* _EXERCISE GOAL_: All of the data that follows should be retyped exactly, please, except the pictures.

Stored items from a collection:
..........
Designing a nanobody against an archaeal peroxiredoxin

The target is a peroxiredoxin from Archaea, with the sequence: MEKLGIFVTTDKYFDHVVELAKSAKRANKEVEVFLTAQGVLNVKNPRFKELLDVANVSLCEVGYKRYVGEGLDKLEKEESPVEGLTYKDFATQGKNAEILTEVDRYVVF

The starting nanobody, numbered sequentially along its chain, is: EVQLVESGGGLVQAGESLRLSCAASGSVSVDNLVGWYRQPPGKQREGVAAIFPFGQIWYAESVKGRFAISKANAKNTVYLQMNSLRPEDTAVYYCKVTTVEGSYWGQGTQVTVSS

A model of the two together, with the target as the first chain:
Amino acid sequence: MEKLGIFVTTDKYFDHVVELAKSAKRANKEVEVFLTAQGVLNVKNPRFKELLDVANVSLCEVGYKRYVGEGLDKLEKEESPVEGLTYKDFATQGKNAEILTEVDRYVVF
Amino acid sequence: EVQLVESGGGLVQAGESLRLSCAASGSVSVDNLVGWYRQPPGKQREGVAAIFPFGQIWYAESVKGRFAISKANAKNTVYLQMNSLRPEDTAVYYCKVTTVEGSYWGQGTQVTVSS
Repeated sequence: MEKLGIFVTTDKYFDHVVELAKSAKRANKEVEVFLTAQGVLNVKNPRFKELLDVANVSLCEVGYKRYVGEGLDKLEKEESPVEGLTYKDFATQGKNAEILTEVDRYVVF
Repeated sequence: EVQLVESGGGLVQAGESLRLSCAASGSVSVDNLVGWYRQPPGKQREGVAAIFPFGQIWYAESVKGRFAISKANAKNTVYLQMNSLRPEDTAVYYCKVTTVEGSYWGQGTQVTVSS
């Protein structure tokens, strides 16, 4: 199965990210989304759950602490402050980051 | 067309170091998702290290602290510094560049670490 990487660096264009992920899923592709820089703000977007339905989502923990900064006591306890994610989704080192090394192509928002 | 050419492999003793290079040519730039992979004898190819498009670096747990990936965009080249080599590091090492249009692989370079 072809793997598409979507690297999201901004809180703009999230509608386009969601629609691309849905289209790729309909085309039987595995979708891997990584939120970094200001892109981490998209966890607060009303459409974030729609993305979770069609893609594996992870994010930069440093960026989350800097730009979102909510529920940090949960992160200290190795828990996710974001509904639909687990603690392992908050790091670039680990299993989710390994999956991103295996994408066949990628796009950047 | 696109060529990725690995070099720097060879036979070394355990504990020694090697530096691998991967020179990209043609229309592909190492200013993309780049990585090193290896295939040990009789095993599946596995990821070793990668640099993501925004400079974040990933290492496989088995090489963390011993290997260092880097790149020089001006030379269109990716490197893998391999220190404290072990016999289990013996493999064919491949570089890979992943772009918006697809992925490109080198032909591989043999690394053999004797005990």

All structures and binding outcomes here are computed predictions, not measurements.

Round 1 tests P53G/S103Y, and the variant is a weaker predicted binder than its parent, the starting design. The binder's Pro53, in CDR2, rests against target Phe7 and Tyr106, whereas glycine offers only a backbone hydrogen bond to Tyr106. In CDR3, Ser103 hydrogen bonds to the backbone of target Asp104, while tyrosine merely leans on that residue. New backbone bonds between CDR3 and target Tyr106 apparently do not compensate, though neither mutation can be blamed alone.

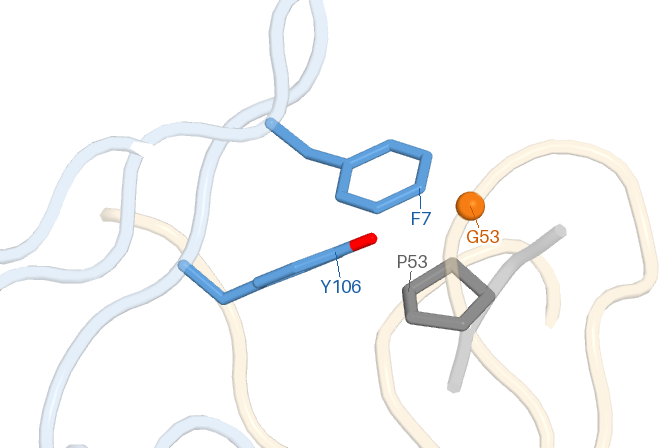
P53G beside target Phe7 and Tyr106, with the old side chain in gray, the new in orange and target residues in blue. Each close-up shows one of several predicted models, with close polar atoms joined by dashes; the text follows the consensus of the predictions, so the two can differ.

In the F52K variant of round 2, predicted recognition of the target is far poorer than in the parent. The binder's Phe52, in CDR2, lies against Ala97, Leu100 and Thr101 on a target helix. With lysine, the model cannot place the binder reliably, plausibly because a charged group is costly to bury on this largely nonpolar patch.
..........
* _TASK RESULT_:
Designing a nanobody against an archaeal peroxiredoxin

The target is a peroxiredoxin from Archaea, with the sequence: MEKLGIFVTTDKYFDHVVELAKSAKRANKEVEVFLTAQGVLNVKNPRFKELLDVANVSLCEVGYKRYVGEGLDKLEKEESPVEGLTYKDFATQGKNAEILTEVDRYVVF

The starting nanobody, numbered sequentially along its chain, is: EVQLVESGGGLVQAGESLRLSCAASGSVSVDNLVGWYRQPPGKQREGVAAIFPFGQIWYAESVKGRFAISKANAKNTVYLQMNSLRPEDTAVYYCKVTTVEGSYWGQGTQVTVSS

A model of the two together, with the target as the first chain:
Amino acid sequence: MEKLGIFVTTDKYFDHVVELAKSAKRANKEVEVFLTAQGVLNVKNPRFKELLDVANVSLCEVGYKRYVGEGLDKLEKEESPVEGLTYKDFATQGKNAEILTEVDRYVVF
Amino acid sequence: EVQLVESGGGLVQAGESLRLSCAASGSVSVDNLVGWYRQPPGKQREGVAAIFPFGQIWYAESVKGRFAISKANAKNTVYLQMNSLRPEDTAVYYCKVTTVEGSYWGQGTQVTVSS
Repeated sequence: MEKLGIFVTTDKYFDHVVELAKSAKRANKEVEVFLTAQGVLNVKNPRFKELLDVANVSLCEVGYKRYVGEGLDKLEKEESPVEGLTYKDFATQGKNAEILTEVDRYVVF
Repeated sequence: EVQLVESGGGLVQAGESLRLSCAASGSVSVDNLVGWYRQPPGKQREGVAAIFPFGQIWYAESVKGRFAISKANAKNTVYLQMNSLRPEDTAVYYCKVTTVEGSYWGQGTQVTVSS
């Protein structure tokens, strides 16, 4: 199965990210989304759950602490402050980051 | 067309170091998702290290602290510094560049670490 990487660096264009992920899923592709820089703000977007339905989502923990900064006591306890994610989704080192090394192509928002 | 050419492999003793290079040519730039992979004898190819498009670096747990990936965009080249080599590091090492249009692989370079 072809793997598409979507690297999201901004809180703009999230509608386009969601629609691309849905289209790729309909085309039987595995979708891997990584939120970094200001892109981490998209966890607060009303459409974030729609993305979770069609893609594996992870994010930069440093960026989350800097730009979102909510529920940090949960992160200290190795828990996710974001509904639909687990603690392992908050790091670039680990299993989710390994999956991103295996994408066949990628796009950047 | 696109060529990725690995070099720097060879036979070394355990504990020694090697530096691998991967020179990209043609229309592909190492200013993309780049990585090193290896295939040990009789095993599946596995990821070793990668640099993501925004400079974040990933290492496989088995090489963390011993290997260092880097790149020089001006030379269109990716490197893998391999220190404290072990016999289990013996493999064919491949570089890979992943772009918006697809992925490109080198032909591989043999690394053999004797005990």

All structures and binding outcomes here are computed predictions, not measurements.

Round 1 tests P53G/S103Y, and the variant is a weaker predicted binder than its parent, the starting design. The binder's Pro53, in CDR2, rests against target Phe7 and Tyr106, whereas glycine offers only a backbone hydrogen bond to Tyr106. In CDR3, Ser103 hydrogen bonds to the backbone of target Asp104, while tyrosine merely leans on that residue. New backbone bonds between CDR3 and target Tyr106 apparently do not compensate, though neither mutation can be blamed alone.

P53G beside target Phe7 and Tyr106, with the old side chain in gray, the new in orange and target residues in blue. Each close-up shows one of several predicted models, with close polar atoms joined by dashes; the text follows the consensus of the predictions, so the two can differ.

In the F52K variant of round 2, predicted recognition of the target is far poorer than in the parent. The binder's Phe52, in CDR2, lies against Ala97, Leu100 and Thr101 on a target helix. With lysine, the model cannot place the binder reliably, plausibly because a charged group is costly to bury on this largely nonpolar patch.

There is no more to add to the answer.